Energy efficiency and solar energy dominated this year’s AIRAH Awards for Excellence, with NDY, WSP, CSIRO, ActronAir and NEP Solar all taking home major awards.
NDY won the Best HVAC and Refrigeration Retrofit or Upgrade Award for its upgrade of 247 Adelaide Street, Brisbane, with a program of works financed by the Clean Energy Finance Corporation that brought the building up to a five star base building NABERS energy rating.
“This is well-deserved industry recognition for an energy efficiency upgrade which has resulted in this 1970s office block nearly halving its base building electricity use,” CEFC chief executive Oliver Yates said.
The 247 Adelaide Street improvements included new high efficiency air cooled chillers, new pumps and variable speed drives, a new mechanical switchboard, solar thermal HVAC units and LED lighting.
The CEFC provided around $700,000 in finance for the upgrade with the balance of funds for the $1.23 million project sourced through the federal government’s Green Building Fund. The upgrade also enabled the building owners to benefit from incentives offered by energy supplier Energex for reducing peak demand.
“Australia’s capital cities are home to a significant number of 20 to 30-year-old B and C grade buildings that would benefit from refurbishments that improved the energy efficiency of the base buildings,” Mr Yates said.
NEP Solar won the Denis Joseph Award for Innovative Use of Solar Energy in HVAC&R for its micro urban power station at the new UTS Faculty of Engineering and Information Technology Building in Sydney. SOLEM Consulting and EnergyAE also collaborated on the project, and project lead Jeremy Osborne accepted the award on the NEPSolar team’s behalf.
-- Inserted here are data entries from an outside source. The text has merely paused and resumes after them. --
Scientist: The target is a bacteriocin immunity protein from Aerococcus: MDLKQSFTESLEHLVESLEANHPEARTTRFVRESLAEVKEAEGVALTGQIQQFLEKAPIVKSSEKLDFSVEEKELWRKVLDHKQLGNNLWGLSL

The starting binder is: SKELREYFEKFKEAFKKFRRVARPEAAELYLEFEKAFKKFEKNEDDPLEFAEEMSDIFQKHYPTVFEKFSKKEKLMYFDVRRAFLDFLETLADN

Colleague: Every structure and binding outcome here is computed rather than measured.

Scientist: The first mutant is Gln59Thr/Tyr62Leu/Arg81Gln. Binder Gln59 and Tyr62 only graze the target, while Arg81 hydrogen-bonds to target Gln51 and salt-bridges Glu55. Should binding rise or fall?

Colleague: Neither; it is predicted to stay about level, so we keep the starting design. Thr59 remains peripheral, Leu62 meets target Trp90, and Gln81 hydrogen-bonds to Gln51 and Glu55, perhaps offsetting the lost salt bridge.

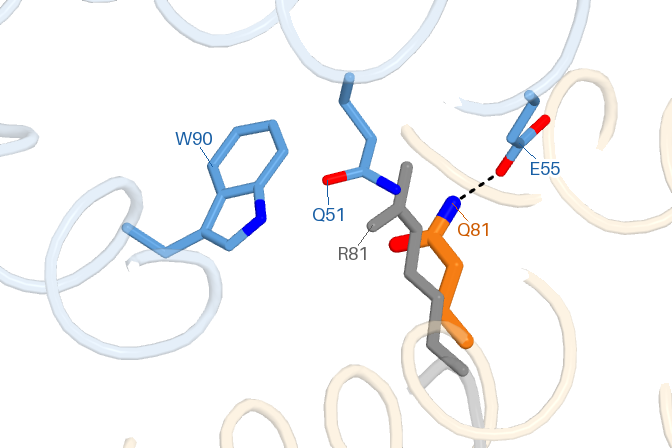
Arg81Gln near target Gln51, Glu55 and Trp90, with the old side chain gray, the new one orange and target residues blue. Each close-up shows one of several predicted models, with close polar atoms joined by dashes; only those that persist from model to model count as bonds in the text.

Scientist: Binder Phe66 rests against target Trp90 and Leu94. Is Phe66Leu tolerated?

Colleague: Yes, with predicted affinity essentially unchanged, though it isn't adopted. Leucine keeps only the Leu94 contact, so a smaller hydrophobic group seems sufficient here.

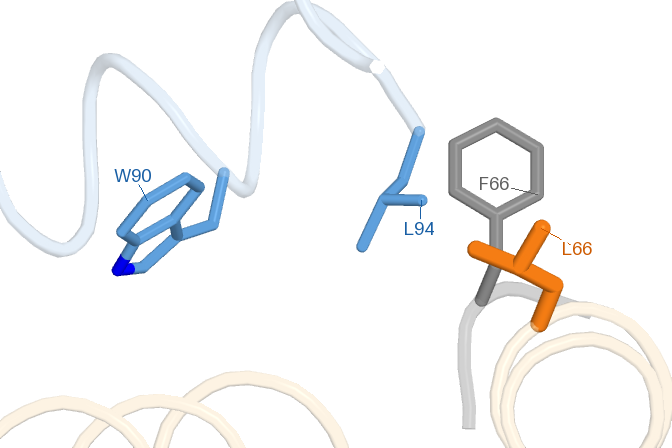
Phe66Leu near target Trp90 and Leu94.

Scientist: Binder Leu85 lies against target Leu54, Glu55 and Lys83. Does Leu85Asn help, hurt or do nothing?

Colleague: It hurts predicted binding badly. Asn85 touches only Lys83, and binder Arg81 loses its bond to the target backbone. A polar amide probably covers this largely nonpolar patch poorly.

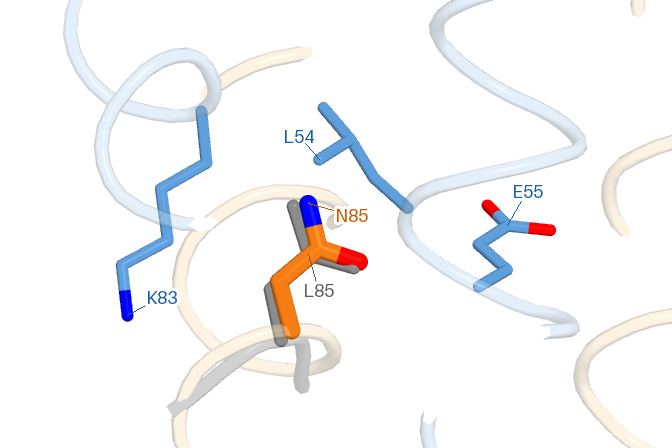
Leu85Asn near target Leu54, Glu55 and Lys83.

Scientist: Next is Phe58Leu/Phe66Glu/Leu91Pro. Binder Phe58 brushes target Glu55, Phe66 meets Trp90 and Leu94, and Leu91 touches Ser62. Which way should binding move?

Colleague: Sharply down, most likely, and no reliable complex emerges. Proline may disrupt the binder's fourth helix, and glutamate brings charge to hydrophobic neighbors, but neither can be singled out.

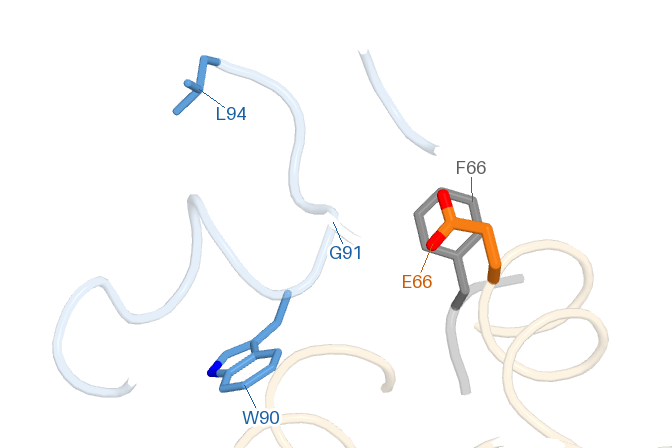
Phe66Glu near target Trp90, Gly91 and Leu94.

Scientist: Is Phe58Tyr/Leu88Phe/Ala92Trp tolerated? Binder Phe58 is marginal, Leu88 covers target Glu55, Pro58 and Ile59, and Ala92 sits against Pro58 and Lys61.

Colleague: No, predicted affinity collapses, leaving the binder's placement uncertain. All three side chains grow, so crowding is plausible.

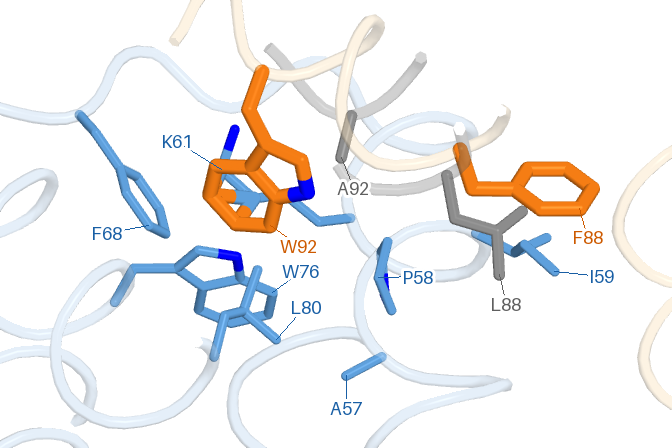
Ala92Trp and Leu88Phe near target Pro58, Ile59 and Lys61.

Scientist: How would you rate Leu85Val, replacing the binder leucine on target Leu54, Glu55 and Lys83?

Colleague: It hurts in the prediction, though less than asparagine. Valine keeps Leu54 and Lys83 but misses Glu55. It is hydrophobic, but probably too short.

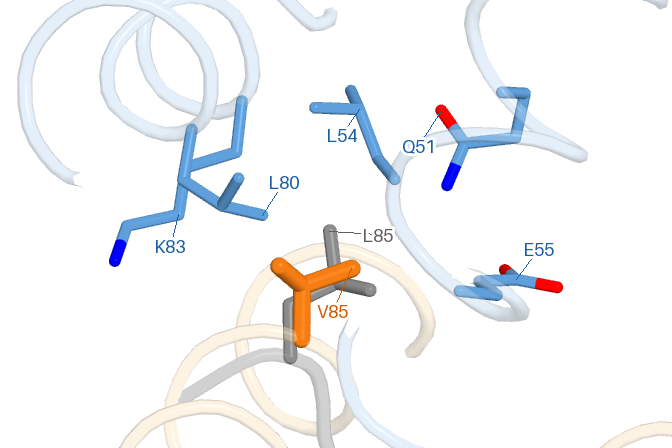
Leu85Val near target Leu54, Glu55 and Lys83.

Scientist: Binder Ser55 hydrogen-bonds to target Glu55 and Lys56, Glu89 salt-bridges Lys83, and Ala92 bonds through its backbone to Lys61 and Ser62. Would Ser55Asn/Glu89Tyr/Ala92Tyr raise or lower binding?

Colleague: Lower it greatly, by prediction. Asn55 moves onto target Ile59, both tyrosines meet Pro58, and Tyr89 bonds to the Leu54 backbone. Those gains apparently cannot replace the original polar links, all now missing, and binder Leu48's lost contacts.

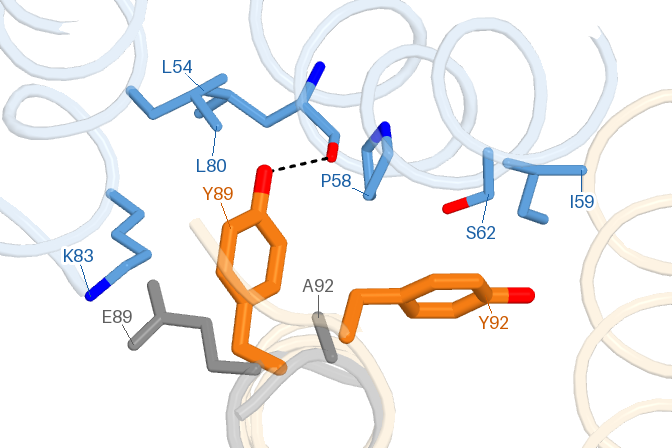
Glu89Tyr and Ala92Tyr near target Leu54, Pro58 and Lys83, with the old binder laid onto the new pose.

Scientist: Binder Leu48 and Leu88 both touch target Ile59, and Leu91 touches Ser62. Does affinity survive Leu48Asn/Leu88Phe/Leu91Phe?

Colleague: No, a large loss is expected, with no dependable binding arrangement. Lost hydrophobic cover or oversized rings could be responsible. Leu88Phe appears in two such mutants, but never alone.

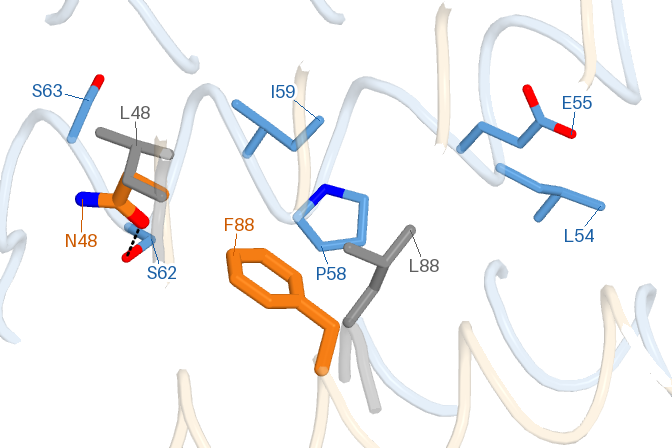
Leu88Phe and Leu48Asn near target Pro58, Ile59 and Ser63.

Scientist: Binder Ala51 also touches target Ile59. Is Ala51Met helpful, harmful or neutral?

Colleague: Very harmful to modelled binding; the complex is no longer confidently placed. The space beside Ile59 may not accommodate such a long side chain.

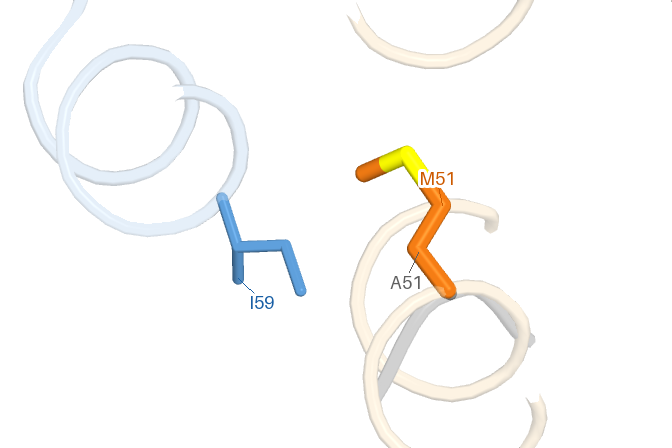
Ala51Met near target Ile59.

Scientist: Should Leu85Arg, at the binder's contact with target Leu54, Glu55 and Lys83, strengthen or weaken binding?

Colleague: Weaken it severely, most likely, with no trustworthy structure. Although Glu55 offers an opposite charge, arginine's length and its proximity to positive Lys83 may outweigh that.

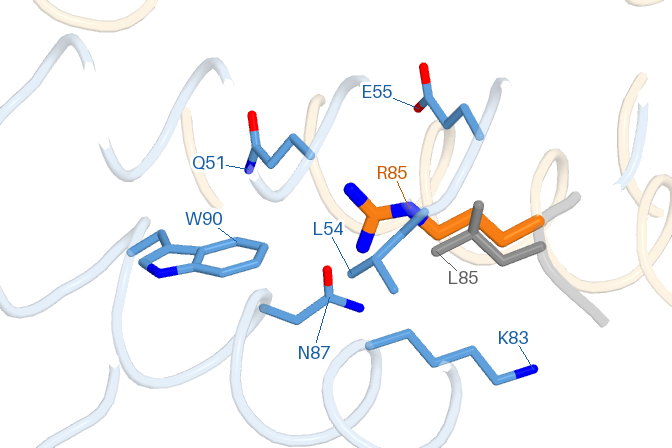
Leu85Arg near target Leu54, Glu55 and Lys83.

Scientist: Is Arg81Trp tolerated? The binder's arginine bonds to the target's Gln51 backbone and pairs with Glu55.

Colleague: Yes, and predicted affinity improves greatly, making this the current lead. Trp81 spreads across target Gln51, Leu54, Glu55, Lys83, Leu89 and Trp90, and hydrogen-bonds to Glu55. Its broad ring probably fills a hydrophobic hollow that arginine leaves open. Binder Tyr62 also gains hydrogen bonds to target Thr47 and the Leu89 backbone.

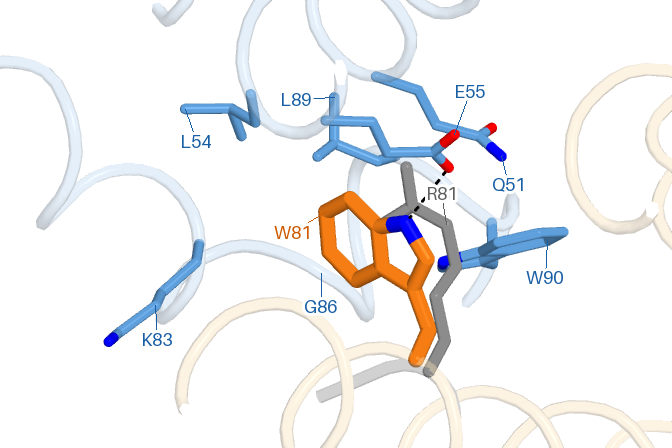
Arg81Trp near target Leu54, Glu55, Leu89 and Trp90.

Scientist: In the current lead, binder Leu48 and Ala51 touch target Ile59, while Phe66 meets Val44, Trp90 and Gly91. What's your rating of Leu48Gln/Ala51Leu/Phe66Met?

The micro-urban power station was designed to be a working exemplar of distributed energy generation with a concentrating solar power system integrating with wind, solar PV and storage.
The project encompassed design and installation of concentrating solar technology to supply chilled water, hot water and electricity to the new building. The micro power station will also provide learning opportunities for engineering students, as it has full monitoring capacity and students can run a concentrating solar power station using an organic Rankin cycle machine, a solar cooling system or an industrial solar-thermal heat-generation machine, and validate their theoretical models against a real system.
CSIRO won the Excellence in HVAC&R Research Award for its work on the Residential Building Energy Efficiency Study.
ActronAir won the gong for Excellence in Sustainability. The ESP Platinum ducted split system technology was developed, designed and manufactured in Australia for the residential and small to medium enterprise commercial sectors, and incorporates energy smart zoning and variable fan technology.
“Testing and energy modelling shows that the ESP Platinum series uses up to 75 per cent less electricity compared to conventional fixed speed systems and up to 50 per cent [less] compared to conventional inverter systems,” ActronAir managing director Norman Windell said. “Based on cooling, that equates to a savings of up to $900 per annum on energy bills.”
WSP Lincoln Scott earned the Excellence in Innovation Award for its work on the Echuca Regional Health redevelopment. The $2.2 million project comprised detailed thermal load profiling, design and installation of a solar thermal cooling system to replace an end-of-life chiller, and installation of new monitoring and control systems. Sustainability Victoria contributed $445,000 towards the project cost, which is expected to result in energy cost savings of about $60,000 a year with a 1400 tonne a year reduction in greenhouse gas emissions.
Student of the Year award was won by biomimicry expert Matthew Webb, and Alex Baidjurak was named the AIRAH Future Leader Award winner.
Sean Badenhorst picked up the WR Ahern award for the best technical paper by an AIRAH member published in Ecolibrium.